Task to carry out | When you come to a picture, pass over it, and set down the entries below exactly.

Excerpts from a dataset

<<<<

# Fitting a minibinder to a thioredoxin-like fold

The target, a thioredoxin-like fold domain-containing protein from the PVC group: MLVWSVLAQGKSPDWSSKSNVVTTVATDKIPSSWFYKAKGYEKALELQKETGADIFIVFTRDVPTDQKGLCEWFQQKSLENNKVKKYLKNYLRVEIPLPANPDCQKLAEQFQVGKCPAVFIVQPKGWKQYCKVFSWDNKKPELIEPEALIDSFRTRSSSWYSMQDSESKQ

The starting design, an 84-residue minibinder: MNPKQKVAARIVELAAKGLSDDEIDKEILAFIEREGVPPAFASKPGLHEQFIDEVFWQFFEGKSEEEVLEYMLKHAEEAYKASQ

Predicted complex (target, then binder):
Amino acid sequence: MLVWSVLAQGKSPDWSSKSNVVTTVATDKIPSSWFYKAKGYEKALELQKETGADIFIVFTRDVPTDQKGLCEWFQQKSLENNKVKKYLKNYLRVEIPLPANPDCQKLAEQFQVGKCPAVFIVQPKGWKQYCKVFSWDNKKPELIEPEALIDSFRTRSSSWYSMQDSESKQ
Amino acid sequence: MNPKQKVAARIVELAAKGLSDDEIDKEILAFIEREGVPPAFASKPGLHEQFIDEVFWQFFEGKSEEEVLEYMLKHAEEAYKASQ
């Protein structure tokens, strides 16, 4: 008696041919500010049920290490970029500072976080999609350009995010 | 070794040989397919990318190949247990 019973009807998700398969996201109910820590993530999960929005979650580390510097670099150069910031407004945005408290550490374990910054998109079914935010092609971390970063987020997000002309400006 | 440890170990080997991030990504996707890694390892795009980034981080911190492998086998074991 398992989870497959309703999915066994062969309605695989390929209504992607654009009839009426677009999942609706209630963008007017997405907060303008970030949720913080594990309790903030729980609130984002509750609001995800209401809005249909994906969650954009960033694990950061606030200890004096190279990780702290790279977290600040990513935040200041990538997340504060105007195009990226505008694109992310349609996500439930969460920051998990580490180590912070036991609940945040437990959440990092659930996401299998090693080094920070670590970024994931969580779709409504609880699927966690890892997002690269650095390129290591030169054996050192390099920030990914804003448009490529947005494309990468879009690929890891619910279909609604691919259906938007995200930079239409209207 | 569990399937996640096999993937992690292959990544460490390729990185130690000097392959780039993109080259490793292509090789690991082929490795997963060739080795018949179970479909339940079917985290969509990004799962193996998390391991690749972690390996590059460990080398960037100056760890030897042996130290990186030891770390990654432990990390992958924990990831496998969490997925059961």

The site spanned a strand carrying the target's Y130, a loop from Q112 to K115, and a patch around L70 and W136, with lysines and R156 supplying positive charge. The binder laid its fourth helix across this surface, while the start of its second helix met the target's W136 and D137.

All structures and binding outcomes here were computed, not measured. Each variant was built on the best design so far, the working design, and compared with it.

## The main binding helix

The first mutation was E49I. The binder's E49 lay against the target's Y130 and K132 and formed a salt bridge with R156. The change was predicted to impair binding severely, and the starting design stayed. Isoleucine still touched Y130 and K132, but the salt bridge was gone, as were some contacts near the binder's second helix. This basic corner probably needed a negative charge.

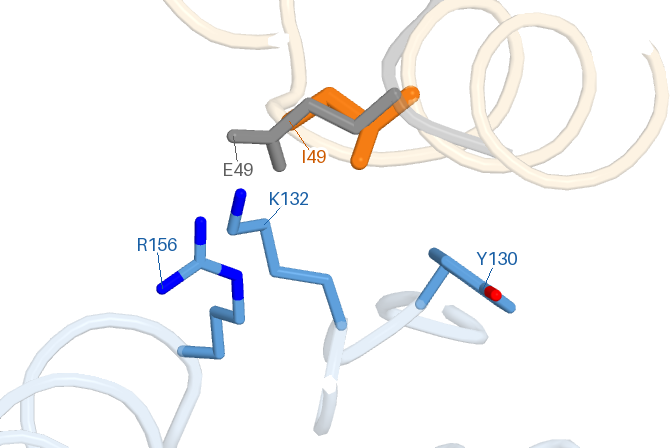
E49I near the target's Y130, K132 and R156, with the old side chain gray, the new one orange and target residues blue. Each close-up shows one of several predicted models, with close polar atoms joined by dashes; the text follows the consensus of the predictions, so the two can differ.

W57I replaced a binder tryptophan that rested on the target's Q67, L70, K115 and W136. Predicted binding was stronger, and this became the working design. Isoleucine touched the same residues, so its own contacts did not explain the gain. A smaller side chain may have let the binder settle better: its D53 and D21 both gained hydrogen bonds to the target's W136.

>>>>

Solution to this exercise |
# Fitting a minibinder to a thioredoxin-like fold

The target, a thioredoxin-like fold domain-containing protein from the PVC group: MLVWSVLAQGKSPDWSSKSNVVTTVATDKIPSSWFYKAKGYEKALELQKETGADIFIVFTRDVPTDQKGLCEWFQQKSLENNKVKKYLKNYLRVEIPLPANPDCQKLAEQFQVGKCPAVFIVQPKGWKQYCKVFSWDNKKPELIEPEALIDSFRTRSSSWYSMQDSESKQ

The starting design, an 84-residue minibinder: MNPKQKVAARIVELAAKGLSDDEIDKEILAFIEREGVPPAFASKPGLHEQFIDEVFWQFFEGKSEEEVLEYMLKHAEEAYKASQ

Predicted complex (target, then binder):
Amino acid sequence: MLVWSVLAQGKSPDWSSKSNVVTTVATDKIPSSWFYKAKGYEKALELQKETGADIFIVFTRDVPTDQKGLCEWFQQKSLENNKVKKYLKNYLRVEIPLPANPDCQKLAEQFQVGKCPAVFIVQPKGWKQYCKVFSWDNKKPELIEPEALIDSFRTRSSSWYSMQDSESKQ
Amino acid sequence: MNPKQKVAARIVELAAKGLSDDEIDKEILAFIEREGVPPAFASKPGLHEQFIDEVFWQFFEGKSEEEVLEYMLKHAEEAYKASQ
């Protein structure tokens, strides 16, 4: 008696041919500010049920290490970029500072976080999609350009995010 | 070794040989397919990318190949247990 019973009807998700398969996201109910820590993530999960929005979650580390510097670099150069910031407004945005408290550490374990910054998109079914935010092609971390970063987020997000002309400006 | 440890170990080997991030990504996707890694390892795009980034981080911190492998086998074991 398992989870497959309703999915066994062969309605695989390929209504992607654009009839009426677009999942609706209630963008007017997405907060303008970030949720913080594990309790903030729980609130984002509750609001995800209401809005249909994906969650954009960033694990950061606030200890004096190279990780702290790279977290600040990513935040200041990538997340504060105007195009990226505008694109992310349609996500439930969460920051998990580490180590912070036991609940945040437990959440990092659930996401299998090693080094920070670590970024994931969580779709409504609880699927966690890892997002690269650095390129290591030169054996050192390099920030990914804003448009490529947005494309990468879009690929890891619910279909609604691919259906938007995200930079239409209207 | 569990399937996640096999993937992690292959990544460490390729990185130690000097392959780039993109080259490793292509090789690991082929490795997963060739080795018949179970479909339940079917985290969509990004799962193996998390391991690749972690390996590059460990080398960037100056760890030897042996130290990186030891770390990654432990990390992958924990990831496998969490997925059961």

The site spanned a strand carrying the target's Y130, a loop from Q112 to K115, and a patch around L70 and W136, with lysines and R156 supplying positive charge. The binder laid its fourth helix across this surface, while the start of its second helix met the target's W136 and D137.

All structures and binding outcomes here were computed, not measured. Each variant was built on the best design so far, the working design, and compared with it.

## The main binding helix

The first mutation was E49I. The binder's E49 lay against the target's Y130 and K132 and formed a salt bridge with R156. The change was predicted to impair binding severely, and the starting design stayed. Isoleucine still touched Y130 and K132, but the salt bridge was gone, as were some contacts near the binder's second helix. This basic corner probably needed a negative charge.

E49I near the target's Y130, K132 and R156, with the old side chain gray, the new one orange and target residues blue. Each close-up shows one of several predicted models, with close polar atoms joined by dashes; the text follows the consensus of the predictions, so the two can differ.

W57I replaced a binder tryptophan that rested on the target's Q67, L70, K115 and W136. Predicted binding was stronger, and this became the working design. Isoleucine touched the same residues, so its own contacts did not explain the gain. A smaller side chain may have let the binder settle better: its D53 and D21 both gained hydrogen bonds to the target's W136.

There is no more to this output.